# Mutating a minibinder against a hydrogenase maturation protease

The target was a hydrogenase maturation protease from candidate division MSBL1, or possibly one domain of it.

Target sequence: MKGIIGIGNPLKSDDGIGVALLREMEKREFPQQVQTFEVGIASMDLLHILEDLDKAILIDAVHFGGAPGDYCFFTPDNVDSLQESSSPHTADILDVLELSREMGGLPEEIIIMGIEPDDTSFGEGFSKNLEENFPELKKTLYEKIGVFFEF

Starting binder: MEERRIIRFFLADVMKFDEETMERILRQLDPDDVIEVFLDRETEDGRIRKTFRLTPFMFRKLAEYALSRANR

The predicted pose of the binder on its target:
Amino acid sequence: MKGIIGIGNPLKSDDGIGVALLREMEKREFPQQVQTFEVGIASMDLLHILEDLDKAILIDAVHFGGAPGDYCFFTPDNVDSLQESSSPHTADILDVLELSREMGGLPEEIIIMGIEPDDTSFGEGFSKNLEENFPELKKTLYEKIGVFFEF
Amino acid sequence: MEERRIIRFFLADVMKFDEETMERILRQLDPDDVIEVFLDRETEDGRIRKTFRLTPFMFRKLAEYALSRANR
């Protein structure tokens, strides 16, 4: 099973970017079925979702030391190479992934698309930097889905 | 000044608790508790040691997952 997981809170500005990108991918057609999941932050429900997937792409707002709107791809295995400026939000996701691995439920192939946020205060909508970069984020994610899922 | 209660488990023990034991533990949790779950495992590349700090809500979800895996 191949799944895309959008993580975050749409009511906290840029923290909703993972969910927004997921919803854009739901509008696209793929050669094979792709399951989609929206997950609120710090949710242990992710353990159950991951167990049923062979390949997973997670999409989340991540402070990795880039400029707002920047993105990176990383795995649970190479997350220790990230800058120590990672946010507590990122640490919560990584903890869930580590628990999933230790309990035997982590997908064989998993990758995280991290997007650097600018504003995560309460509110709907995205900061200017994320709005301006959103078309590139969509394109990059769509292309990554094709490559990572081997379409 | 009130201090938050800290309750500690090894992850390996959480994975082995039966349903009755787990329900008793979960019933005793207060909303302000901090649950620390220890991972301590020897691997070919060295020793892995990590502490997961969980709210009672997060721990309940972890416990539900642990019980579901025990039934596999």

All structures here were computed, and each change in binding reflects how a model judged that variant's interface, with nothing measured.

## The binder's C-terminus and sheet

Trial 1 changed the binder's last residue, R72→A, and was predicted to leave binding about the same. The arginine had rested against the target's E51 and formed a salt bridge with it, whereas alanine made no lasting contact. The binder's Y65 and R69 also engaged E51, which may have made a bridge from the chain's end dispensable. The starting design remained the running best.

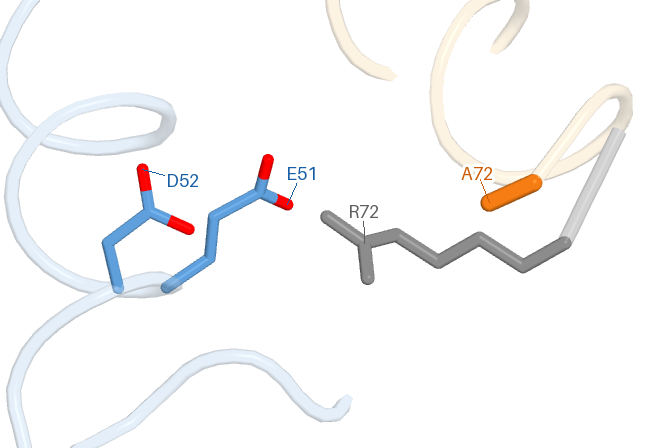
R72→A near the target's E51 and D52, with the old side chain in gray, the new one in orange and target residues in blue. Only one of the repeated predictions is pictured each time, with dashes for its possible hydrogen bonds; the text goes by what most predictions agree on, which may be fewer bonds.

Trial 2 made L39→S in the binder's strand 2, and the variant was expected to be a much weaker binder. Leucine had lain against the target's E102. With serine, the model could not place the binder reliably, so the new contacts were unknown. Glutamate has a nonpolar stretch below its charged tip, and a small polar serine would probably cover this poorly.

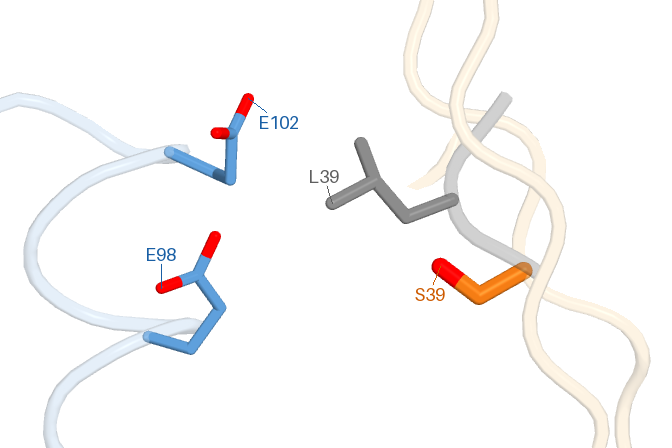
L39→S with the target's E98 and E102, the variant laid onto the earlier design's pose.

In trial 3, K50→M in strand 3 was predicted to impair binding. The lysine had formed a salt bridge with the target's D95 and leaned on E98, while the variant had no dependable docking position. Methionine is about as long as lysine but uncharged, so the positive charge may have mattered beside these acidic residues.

+ + + + +

- What is being asked -
Bring together every line in the entries that holds the string "model".

- Response below -
All structures here were computed, and each change in binding reflects how a model judged that variant's interface, with nothing measured.
Trial 2 made L39→S in the binder's strand 2, and the variant was expected to be a much weaker binder. Leucine had lain against the target's E102. With serine, the model could not place the binder reliably, so the new contacts were unknown. Glutamate has a nonpolar stretch below its charged tip, and a small polar serine would probably cover this poorly.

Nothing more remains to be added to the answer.